CONTACT: Michael Graham, (608) 262-5232, graham@engr.wisc.edu

MADISON – In human blood, red blood cells barrel through the center of the blood vessels, while in a phenomenon known as margination, platelets and white blood cells hug the vessel walls, ready to emerge into the body to fight an injury or infection.

Given the role of platelets and white blood cells as vital contributors to human health, this margination is an important natural process with clear benefits-yet until now, researchers lacked understanding of how it happens.
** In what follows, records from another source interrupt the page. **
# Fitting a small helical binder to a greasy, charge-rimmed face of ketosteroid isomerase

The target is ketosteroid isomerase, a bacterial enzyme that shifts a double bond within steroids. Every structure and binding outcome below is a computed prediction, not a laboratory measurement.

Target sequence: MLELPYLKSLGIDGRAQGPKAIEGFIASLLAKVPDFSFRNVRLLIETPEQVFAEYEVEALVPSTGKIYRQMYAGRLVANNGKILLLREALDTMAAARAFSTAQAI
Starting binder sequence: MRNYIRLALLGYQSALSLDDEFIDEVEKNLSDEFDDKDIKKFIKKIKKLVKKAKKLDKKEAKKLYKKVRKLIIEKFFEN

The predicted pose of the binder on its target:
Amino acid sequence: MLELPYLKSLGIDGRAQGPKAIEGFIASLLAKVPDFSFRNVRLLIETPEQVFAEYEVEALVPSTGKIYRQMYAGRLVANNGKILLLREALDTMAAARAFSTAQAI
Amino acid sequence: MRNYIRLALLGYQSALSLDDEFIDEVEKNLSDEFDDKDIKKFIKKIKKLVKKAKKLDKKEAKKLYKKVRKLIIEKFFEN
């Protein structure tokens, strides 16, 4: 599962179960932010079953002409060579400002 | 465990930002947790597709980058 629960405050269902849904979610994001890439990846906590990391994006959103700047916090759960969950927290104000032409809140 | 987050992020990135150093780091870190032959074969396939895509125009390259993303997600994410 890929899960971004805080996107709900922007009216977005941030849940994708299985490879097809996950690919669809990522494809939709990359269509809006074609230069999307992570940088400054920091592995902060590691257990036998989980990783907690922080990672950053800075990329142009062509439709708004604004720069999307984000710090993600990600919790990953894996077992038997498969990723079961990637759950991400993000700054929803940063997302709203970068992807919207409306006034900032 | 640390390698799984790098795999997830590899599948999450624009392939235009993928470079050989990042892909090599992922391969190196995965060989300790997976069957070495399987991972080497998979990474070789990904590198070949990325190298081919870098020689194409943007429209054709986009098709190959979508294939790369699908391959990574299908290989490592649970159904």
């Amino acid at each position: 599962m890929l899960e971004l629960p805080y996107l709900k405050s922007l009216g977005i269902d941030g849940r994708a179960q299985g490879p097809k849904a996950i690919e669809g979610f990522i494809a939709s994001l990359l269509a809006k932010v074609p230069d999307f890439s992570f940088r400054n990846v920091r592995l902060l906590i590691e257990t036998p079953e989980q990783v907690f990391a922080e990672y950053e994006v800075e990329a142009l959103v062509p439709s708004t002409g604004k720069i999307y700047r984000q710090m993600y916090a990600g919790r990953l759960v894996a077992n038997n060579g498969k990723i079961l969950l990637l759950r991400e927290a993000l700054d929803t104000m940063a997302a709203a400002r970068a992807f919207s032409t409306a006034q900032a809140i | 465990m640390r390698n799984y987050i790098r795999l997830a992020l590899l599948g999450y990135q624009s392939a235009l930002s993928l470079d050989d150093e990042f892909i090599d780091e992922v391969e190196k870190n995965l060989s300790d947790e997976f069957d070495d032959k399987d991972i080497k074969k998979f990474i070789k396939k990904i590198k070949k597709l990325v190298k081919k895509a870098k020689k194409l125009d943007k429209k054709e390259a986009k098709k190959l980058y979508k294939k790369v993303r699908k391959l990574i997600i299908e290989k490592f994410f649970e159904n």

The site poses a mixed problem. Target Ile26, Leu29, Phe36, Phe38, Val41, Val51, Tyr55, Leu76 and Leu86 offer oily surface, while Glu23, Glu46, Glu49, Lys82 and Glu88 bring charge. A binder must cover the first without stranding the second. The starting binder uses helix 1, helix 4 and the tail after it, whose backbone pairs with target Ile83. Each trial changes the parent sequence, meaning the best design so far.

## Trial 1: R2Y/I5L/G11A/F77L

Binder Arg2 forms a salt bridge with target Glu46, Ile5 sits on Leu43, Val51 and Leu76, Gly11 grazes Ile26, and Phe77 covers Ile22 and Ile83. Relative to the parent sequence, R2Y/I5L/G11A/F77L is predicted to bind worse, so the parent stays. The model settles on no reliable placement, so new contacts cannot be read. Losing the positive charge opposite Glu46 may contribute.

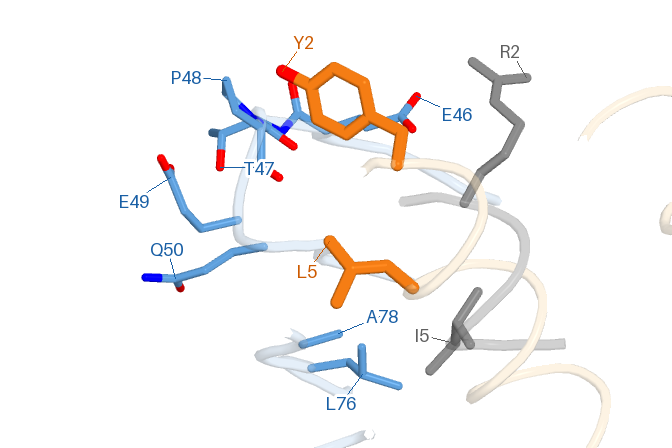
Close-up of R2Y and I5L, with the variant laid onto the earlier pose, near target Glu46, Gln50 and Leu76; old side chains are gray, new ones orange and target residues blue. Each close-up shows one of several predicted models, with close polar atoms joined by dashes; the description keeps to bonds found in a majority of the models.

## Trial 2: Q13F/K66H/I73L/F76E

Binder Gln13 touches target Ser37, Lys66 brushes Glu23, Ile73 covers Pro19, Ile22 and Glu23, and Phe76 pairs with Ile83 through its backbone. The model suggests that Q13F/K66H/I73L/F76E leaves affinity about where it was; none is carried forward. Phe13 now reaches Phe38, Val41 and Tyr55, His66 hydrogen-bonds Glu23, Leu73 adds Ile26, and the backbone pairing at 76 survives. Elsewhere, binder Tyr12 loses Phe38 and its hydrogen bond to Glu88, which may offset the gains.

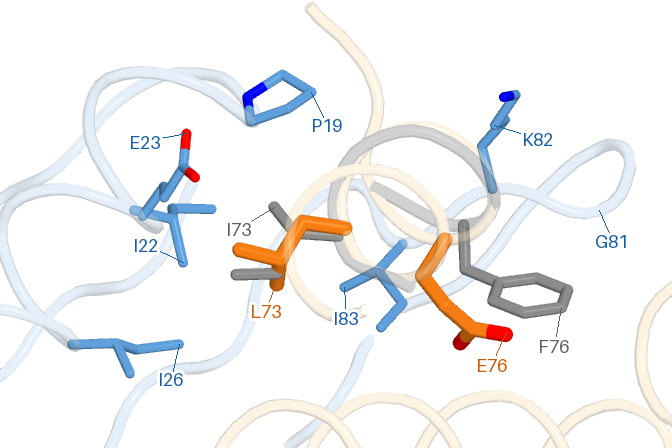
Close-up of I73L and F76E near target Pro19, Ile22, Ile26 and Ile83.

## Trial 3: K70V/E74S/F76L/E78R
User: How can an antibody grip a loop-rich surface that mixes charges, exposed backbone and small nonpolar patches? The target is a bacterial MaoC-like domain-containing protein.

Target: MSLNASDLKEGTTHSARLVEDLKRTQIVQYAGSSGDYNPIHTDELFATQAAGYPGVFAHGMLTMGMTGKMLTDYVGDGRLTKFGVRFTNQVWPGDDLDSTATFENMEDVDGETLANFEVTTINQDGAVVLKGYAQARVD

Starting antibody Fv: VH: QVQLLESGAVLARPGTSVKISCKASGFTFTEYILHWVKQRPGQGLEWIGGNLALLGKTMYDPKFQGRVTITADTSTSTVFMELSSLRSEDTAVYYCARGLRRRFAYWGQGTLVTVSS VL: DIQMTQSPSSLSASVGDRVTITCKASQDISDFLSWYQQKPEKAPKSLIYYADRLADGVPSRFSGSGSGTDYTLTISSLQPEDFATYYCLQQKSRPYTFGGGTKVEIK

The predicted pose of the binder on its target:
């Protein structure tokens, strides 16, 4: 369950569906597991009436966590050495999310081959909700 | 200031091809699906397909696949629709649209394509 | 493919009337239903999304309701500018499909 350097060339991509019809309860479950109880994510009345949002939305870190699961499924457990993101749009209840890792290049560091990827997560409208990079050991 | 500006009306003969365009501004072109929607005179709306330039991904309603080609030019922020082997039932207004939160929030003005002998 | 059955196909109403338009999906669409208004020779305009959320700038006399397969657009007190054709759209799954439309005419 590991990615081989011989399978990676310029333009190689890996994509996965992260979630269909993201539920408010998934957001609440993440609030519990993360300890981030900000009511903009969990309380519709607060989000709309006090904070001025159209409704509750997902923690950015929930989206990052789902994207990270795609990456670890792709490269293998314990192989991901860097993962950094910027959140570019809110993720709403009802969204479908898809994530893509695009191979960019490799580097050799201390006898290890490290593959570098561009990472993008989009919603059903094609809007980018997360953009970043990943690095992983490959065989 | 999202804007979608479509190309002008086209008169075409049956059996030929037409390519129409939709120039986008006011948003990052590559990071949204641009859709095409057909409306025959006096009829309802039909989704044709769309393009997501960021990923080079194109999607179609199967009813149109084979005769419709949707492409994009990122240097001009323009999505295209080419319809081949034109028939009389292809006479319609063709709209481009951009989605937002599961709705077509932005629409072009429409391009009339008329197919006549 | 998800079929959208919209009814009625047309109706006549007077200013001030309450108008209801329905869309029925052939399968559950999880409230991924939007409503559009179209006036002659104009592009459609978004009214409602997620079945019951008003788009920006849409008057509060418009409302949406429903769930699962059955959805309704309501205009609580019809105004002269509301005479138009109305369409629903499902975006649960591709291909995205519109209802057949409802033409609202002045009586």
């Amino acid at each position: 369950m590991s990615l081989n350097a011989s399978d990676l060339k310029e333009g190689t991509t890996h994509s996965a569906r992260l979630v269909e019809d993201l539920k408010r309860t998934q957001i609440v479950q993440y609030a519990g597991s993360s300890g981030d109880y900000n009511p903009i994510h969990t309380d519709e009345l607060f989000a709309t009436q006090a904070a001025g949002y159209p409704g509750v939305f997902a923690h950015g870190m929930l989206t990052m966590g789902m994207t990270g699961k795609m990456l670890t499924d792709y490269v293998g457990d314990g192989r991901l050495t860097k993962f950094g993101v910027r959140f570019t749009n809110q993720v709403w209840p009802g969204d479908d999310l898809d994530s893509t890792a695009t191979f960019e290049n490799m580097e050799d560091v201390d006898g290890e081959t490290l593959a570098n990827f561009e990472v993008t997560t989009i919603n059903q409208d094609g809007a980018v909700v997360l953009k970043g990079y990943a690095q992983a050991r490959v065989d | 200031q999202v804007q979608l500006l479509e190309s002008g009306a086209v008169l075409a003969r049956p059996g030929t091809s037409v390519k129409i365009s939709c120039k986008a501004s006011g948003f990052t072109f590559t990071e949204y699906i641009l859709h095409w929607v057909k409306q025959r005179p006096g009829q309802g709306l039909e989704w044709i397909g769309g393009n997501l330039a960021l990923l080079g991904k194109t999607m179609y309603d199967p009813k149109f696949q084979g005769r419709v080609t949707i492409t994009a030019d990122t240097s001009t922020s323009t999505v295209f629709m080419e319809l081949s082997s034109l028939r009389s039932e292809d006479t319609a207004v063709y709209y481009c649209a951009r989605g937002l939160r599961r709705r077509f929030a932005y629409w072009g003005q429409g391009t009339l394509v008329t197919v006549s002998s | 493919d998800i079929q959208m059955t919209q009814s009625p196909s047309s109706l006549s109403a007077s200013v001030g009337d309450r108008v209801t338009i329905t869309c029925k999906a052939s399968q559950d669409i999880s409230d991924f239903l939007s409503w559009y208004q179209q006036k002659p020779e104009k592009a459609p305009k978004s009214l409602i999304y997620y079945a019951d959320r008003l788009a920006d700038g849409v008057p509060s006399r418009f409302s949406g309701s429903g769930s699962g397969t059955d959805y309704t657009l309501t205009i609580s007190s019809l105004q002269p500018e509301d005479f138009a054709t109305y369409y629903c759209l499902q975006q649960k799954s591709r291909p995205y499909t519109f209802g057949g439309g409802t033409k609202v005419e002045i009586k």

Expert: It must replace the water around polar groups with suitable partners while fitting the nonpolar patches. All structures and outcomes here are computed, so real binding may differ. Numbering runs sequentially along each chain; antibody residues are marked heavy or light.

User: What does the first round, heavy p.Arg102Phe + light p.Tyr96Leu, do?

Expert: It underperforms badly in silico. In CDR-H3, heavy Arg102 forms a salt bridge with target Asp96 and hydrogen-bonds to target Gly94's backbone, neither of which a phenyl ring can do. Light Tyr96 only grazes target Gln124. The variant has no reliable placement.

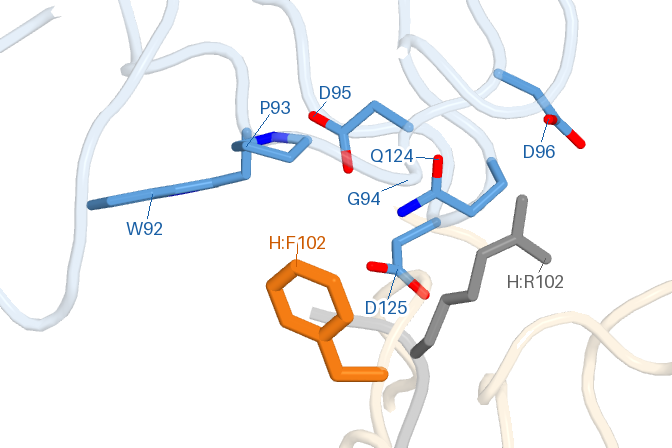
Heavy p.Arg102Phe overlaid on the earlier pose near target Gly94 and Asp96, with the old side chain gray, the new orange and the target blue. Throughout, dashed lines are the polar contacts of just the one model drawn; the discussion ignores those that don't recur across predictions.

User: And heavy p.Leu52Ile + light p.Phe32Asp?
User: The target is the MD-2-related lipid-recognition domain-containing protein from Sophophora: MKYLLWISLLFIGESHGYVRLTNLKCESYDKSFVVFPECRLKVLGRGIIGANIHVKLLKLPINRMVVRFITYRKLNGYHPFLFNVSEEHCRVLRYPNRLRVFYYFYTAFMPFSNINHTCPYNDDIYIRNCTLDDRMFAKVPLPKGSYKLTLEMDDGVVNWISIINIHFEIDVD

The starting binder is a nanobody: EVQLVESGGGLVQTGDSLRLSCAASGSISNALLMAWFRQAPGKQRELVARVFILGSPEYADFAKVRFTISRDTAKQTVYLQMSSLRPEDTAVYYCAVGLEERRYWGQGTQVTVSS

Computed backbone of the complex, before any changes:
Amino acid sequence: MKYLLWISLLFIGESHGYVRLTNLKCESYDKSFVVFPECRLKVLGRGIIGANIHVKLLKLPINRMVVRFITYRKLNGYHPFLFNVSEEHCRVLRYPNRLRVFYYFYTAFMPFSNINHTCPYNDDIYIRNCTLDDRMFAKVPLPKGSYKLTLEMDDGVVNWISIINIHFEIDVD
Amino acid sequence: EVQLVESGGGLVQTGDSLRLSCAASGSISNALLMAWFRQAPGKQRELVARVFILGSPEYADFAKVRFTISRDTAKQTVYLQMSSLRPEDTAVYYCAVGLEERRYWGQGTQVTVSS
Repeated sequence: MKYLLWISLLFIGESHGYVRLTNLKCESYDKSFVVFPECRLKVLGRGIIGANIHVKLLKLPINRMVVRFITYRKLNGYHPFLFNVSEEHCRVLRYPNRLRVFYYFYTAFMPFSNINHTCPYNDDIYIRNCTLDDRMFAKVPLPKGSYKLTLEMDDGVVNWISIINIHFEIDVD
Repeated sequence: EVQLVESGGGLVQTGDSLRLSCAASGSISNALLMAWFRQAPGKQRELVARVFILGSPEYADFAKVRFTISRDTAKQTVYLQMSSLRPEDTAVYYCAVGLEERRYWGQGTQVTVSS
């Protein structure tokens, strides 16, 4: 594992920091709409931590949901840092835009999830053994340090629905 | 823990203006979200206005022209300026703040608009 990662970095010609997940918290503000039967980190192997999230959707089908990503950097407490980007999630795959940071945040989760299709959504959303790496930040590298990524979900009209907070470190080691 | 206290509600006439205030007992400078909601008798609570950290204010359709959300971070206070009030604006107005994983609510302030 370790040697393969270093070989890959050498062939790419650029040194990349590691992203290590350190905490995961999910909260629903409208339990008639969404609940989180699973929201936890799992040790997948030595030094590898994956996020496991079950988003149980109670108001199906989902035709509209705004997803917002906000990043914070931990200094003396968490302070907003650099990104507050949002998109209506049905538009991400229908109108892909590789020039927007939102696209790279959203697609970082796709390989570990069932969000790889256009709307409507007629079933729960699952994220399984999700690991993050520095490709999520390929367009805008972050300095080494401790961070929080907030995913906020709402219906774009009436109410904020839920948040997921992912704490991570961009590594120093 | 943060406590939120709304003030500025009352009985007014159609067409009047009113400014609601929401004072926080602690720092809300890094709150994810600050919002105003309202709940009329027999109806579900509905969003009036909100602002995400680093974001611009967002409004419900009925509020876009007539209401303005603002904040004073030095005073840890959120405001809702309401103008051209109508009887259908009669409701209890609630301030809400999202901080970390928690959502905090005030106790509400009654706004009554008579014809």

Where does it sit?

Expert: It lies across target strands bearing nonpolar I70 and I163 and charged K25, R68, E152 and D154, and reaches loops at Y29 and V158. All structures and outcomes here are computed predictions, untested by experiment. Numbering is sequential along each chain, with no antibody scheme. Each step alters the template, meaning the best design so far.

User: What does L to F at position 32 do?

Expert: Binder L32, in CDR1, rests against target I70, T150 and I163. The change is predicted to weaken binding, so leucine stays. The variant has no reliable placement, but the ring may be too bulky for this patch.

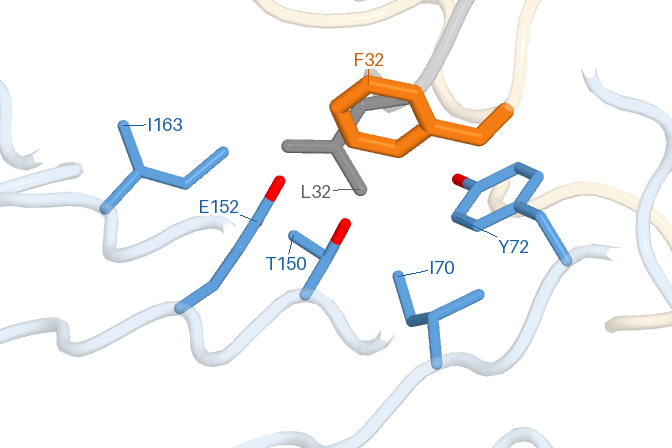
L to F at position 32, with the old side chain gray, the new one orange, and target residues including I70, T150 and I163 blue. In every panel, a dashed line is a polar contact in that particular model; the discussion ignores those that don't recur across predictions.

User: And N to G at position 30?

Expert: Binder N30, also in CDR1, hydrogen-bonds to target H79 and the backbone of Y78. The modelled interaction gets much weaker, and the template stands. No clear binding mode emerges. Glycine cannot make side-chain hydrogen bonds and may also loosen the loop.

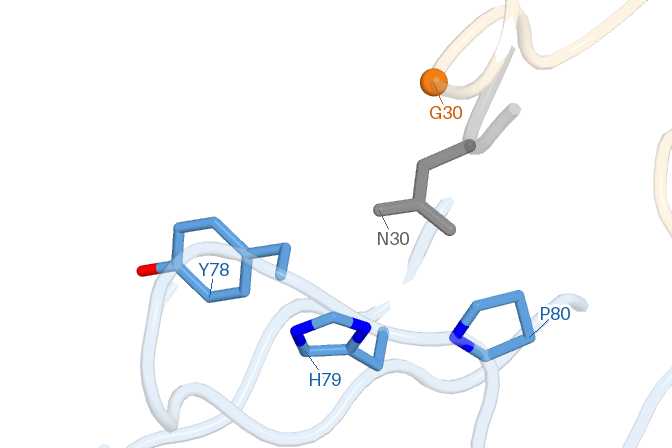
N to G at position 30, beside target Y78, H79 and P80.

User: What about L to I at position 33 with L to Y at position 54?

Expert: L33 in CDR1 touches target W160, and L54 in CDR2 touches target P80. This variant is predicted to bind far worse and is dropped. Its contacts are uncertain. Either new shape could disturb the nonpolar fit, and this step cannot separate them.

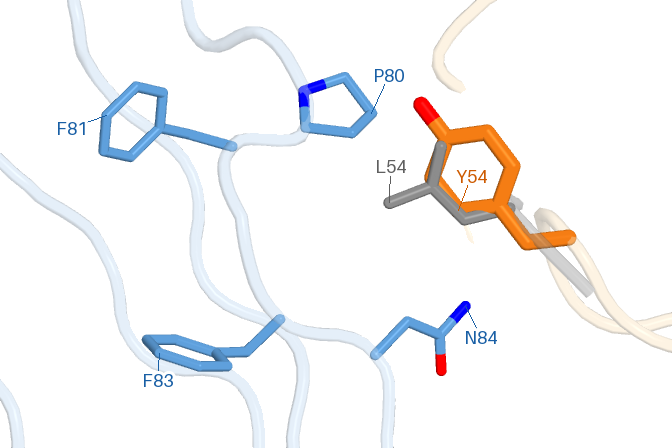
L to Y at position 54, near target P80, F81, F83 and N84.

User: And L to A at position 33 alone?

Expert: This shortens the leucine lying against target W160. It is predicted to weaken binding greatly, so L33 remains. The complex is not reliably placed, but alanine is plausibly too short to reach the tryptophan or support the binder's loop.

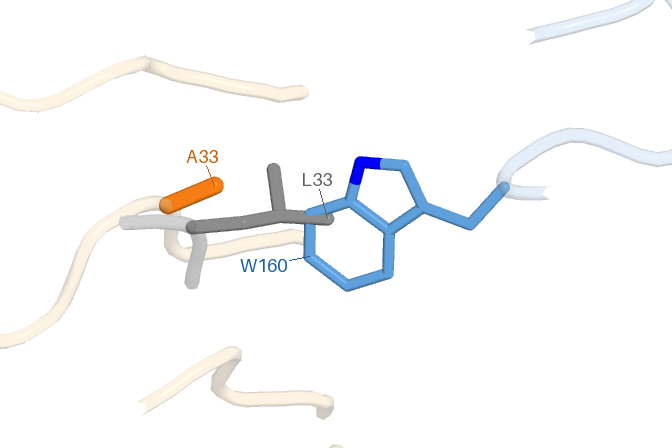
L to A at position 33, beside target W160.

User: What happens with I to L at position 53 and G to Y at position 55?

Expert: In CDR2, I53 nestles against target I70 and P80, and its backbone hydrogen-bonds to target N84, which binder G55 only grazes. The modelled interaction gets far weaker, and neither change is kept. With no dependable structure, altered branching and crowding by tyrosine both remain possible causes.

Through mathematical modeling and computer simulations, University of Wisconsin-Madison chemical and biological engineers discovered that when stiff white blood cells and platelets collide with the more flexible red blood cells during blood flow, red blood cells push the white blood cells and platelets aside, while not moving much themselves. As a result, white blood cells and platelets ultimately are “trapped” near the vessel walls.

The advance could, for example, increase physicians’ understanding of bleeding disorders and diseases such as anemia and malaria or inform the ways in which researchers design particles that deliver cancer-fighting drugs to tissue via the bloodstream.

Michael Graham, the Harvey D. Spangler professor of chemical and biological engineering at UW-Madison, and Amit Kumar, a UW-Madison chemical and biological engineering postdoctoral researcher, published their findings in the Sept. 7, 2012, issue of the journal Physical Review Letters.

Blood is a multicomponent suspension, and the researchers’ expertise in complex fluid flows and computer simulation was vital to the research, says Graham. “Platelets and white blood cells differ in many ways from red blood cells,” he says. “In an experiment, you can’t tune their properties, and so you can’t do a controlled study.”

Simulation, however, enabled Graham and Kumar to control cell stiffness and determine its effect on collisions between cells. Using Kumar’s mathematical model-which incorporates key particle transport mechanisms in suspensions-they also verified that collisions between flexible red blood cells and stiff platelets or white blood cells are important in margination.

“We’ve gained some understanding of a very fundamental process that happens in blood flow,” says Graham.

He and members of his research group now are studying the effects of particle shape and size on collisions and margination. They are pursuing collaborations with clinicians to explore potential medical applications of their advance. While drug-delivery particle design is one application, they also could apply their knowledge in, for example, improving microfluidic devices that separate blood components and are useful for treating leukemia or in platelet-rich plasma therapy.

Graham and Kumar received funding for their research from the National Science Foundation, in part through the American Recovery and Reinvestment Act.